The ancestral origin and genomic history of Chinese Hui people remain to be explored due to the paucity of genome-wide data. Some evidence argues that an eastward migration of Central Asians gave rise to modern Hui people, which is referred to as the demic diffusion hypothesis; other evidence favors the cultural diffusion hypothesis, which posits that East Asians adopted Muslim culture to form the modern culturally distinct populations. However, the extent to which the observed genetic structure of the Huis was mediated by the movement of people or the assimilation of Muslim culture also remains highly contentious. Analyses of over 700 K SNPs in 109 western Chinese individuals (49 Sichuan Huis and 60 geographically close Nanchong Hans) together with the available ancient and modern Eurasian sequences allowed us to fully explore the genomic makeup and origin of Hui and neighboring Han populations.
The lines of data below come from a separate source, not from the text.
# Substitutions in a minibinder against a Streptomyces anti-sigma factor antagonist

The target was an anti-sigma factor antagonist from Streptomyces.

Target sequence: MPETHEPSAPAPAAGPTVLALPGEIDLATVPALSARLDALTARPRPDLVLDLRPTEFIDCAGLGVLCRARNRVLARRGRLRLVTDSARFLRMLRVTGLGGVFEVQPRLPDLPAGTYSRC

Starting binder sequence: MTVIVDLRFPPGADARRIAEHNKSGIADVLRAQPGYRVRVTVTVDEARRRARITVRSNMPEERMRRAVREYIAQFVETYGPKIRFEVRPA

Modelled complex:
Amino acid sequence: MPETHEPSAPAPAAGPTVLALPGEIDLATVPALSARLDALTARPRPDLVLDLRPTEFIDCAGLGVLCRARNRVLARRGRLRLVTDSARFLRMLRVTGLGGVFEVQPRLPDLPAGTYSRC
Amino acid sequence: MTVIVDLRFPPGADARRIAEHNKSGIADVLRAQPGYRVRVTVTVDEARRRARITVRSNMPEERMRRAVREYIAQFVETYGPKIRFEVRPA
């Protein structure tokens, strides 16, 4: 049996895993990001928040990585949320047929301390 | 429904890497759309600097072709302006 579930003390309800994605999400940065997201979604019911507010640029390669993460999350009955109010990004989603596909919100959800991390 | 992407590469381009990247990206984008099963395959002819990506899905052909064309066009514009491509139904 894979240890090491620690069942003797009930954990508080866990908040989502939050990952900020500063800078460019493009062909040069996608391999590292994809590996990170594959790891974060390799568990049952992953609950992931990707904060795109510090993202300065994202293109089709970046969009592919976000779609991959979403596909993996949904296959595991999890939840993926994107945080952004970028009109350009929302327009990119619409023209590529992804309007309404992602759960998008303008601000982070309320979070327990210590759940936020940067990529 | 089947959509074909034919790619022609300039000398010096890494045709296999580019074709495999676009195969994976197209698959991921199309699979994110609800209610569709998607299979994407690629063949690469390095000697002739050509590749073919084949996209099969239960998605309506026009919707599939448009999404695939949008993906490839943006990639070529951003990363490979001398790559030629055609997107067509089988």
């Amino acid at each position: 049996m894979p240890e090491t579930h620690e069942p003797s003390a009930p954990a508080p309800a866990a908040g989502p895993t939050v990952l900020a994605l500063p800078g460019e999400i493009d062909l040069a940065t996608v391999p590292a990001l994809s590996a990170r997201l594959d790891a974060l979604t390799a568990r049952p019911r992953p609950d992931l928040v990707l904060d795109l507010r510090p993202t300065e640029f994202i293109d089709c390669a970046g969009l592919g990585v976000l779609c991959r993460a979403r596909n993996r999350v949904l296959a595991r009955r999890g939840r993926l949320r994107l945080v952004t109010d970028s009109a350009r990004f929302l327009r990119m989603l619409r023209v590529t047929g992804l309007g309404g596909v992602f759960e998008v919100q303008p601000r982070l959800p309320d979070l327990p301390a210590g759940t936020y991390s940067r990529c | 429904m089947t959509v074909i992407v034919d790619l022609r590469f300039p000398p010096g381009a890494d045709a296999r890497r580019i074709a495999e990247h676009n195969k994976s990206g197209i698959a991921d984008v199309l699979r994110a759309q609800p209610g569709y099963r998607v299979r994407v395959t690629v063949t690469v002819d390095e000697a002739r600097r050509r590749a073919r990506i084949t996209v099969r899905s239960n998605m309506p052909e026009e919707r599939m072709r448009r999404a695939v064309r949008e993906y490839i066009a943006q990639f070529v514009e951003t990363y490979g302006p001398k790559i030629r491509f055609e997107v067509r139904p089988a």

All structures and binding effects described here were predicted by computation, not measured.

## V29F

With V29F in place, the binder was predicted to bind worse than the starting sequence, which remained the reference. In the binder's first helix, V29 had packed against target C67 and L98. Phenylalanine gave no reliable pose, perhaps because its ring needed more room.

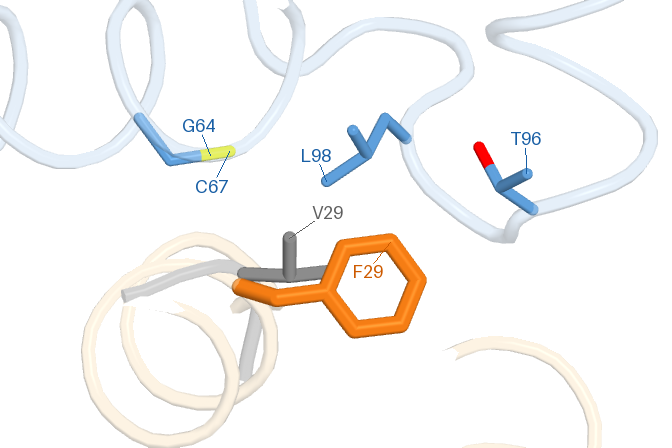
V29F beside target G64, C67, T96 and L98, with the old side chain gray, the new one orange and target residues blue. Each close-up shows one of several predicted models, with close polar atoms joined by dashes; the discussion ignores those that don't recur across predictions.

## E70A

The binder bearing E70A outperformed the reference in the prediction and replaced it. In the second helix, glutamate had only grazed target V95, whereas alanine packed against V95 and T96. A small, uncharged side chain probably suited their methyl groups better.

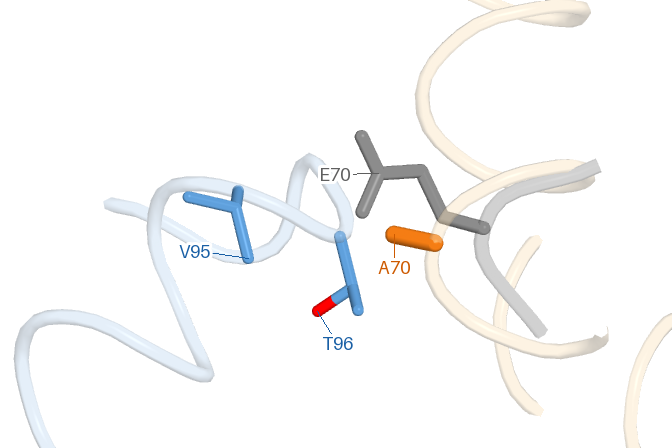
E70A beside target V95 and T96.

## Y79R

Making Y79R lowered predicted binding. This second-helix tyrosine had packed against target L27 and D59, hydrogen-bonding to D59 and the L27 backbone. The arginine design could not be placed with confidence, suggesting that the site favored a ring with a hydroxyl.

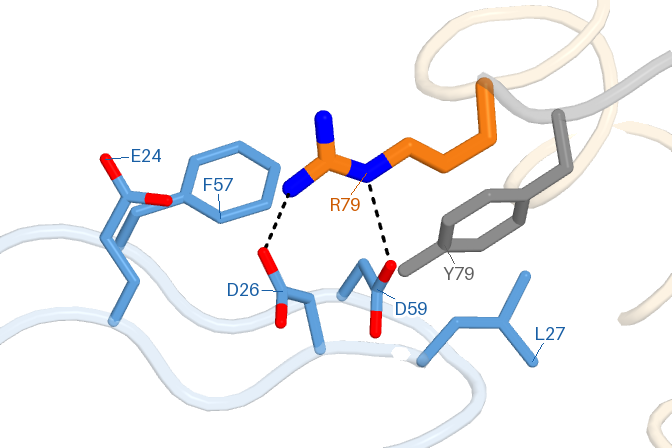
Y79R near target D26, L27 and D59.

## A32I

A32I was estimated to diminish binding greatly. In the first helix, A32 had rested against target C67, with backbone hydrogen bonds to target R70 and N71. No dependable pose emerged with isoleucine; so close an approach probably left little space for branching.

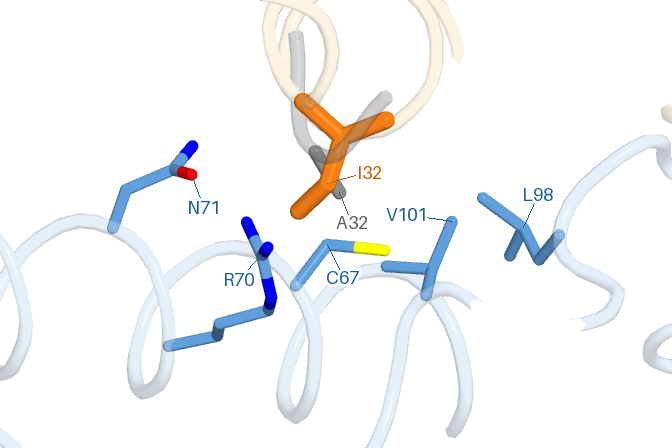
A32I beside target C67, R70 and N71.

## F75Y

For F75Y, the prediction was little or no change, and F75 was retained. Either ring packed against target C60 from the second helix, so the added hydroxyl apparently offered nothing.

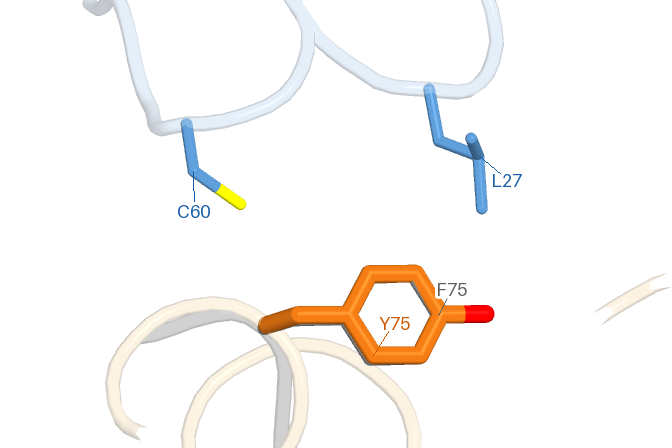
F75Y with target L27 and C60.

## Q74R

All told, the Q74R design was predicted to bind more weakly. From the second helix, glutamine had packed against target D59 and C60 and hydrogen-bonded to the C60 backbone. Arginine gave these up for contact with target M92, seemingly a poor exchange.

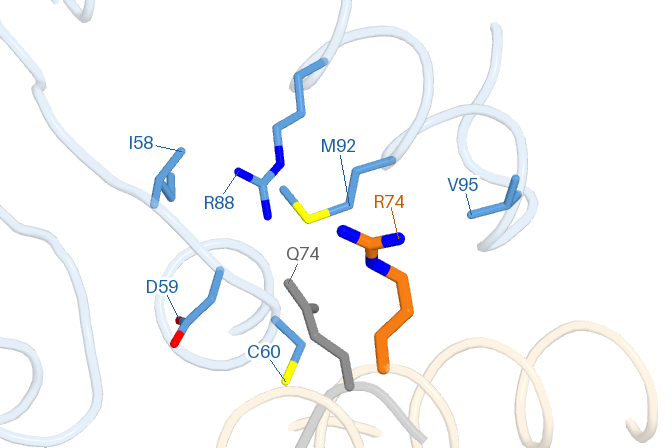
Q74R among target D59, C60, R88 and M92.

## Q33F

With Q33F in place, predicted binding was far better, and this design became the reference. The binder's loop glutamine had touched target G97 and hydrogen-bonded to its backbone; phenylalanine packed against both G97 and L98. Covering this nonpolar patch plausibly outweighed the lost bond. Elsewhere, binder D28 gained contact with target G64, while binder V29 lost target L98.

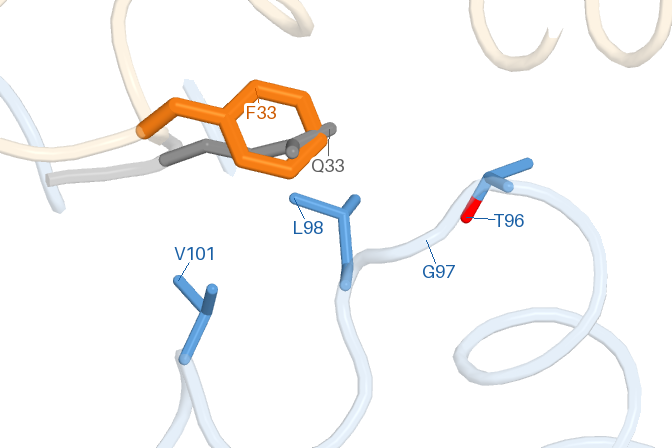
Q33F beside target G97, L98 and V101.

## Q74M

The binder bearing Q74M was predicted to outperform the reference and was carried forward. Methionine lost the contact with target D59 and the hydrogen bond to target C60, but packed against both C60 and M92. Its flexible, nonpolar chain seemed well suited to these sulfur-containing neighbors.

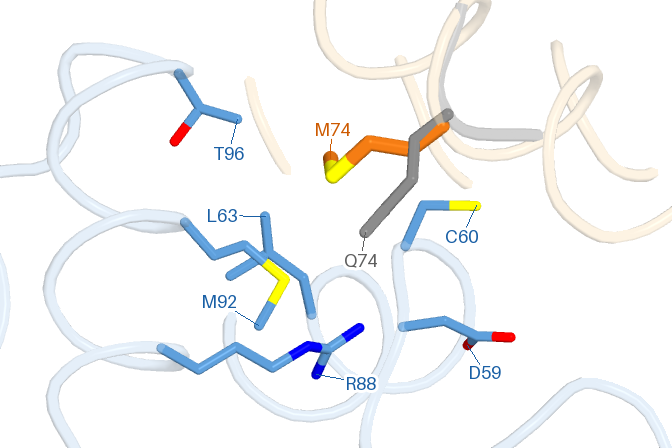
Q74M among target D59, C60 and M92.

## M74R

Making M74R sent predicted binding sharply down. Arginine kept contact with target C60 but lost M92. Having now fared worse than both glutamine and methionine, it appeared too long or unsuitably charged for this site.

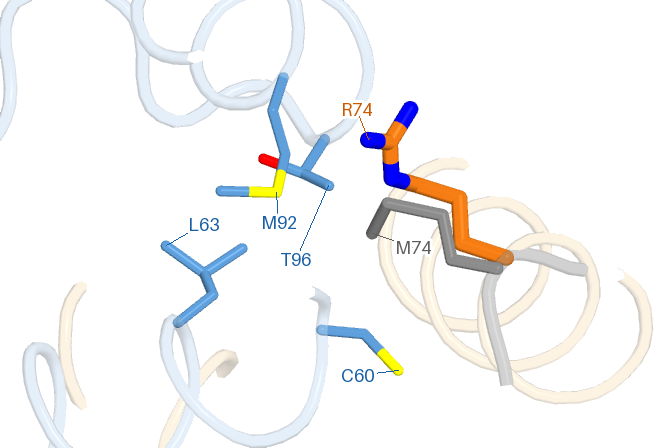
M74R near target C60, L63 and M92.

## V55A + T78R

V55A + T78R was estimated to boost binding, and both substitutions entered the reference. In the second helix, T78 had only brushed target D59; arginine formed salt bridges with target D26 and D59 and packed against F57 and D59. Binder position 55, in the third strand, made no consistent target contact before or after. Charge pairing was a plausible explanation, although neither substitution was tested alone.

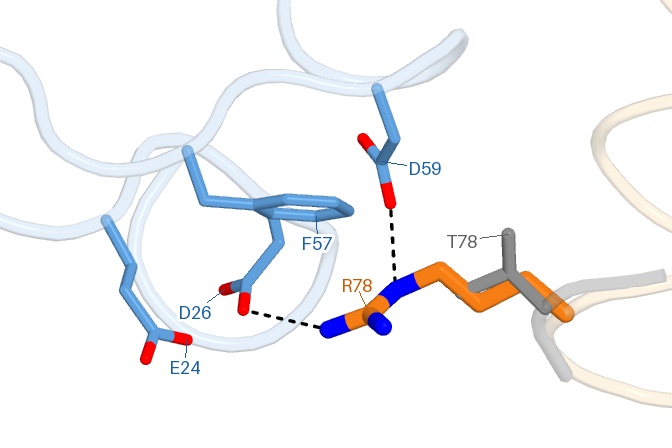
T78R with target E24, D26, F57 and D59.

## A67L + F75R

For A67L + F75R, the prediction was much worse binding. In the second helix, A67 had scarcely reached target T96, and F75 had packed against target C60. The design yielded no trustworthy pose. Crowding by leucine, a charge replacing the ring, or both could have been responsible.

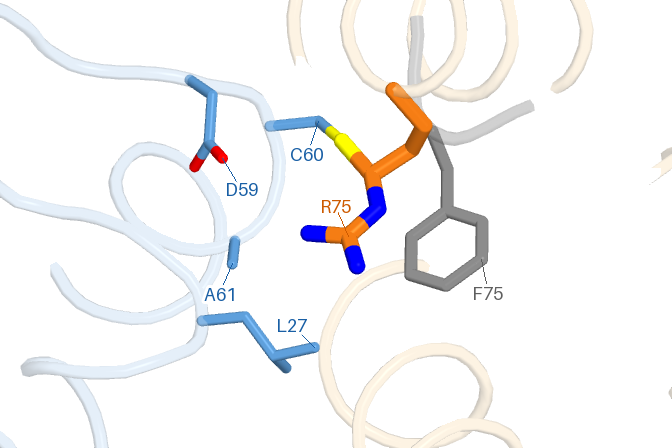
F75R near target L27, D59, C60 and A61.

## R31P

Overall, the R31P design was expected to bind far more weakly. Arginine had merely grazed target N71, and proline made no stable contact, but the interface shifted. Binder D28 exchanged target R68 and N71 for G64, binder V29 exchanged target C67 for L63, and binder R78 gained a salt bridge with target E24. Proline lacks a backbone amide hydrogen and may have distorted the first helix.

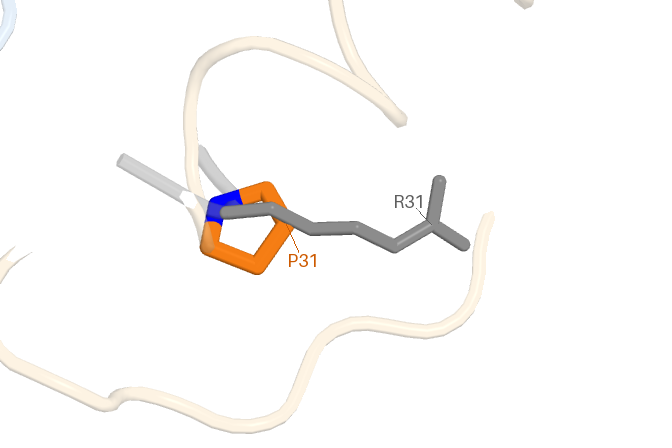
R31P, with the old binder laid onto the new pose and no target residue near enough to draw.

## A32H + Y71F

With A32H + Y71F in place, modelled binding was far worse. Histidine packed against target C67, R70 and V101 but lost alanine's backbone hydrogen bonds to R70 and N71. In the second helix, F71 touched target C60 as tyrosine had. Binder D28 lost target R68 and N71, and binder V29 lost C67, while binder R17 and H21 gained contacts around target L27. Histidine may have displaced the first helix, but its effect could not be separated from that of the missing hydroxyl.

The results from PCA, ADMIXTURE, and allele-sharing-based f-statistics revealed a strong genomic affinity between Sichuan Huis and Neolithic-to-modern Northern East Asians, which suggested a massive gene influx from East Asians into the Sichuan Hui people. Three-way admixture models in the qpWave/qpAdm analyses further revealed a small stream of gene influx from western Eurasians into the Sichuan Hui people, which was further directly confirmed via the admixture event from the temporally distinct Western sources to Sichuan Hui people in the qpGraph-based phylogenetic model, suggesting the key role of the cultural diffusion model in the genetic formation of the Sichuan Huis. ALDER-based admixture date estimation showed that this observed western Eurasian admixture signal was introduced into the Sichuan Huis during the historic periods, which was concordant with the extensive western–eastern communication along the Silk Road and historically documented Huis' migration history. In summary, although significant cultural differentiation exists between Hui people and their neighbors, our genomic analysis showed their strong genetic affinity with modern and ancient Northern East Asians. Our results support the hypothesis that the Sichuan Huis arose from a mixture of minor western Eurasian ancestry and predominant East Asian ancestry.

Highlights

  • And historically supported transcontinental exchange in North China and Northwest China during the past 5,000 years played an important role in the formation of the modern genetic, linguistic, and cultural diversity in East Asian people (Dong et al, 2020)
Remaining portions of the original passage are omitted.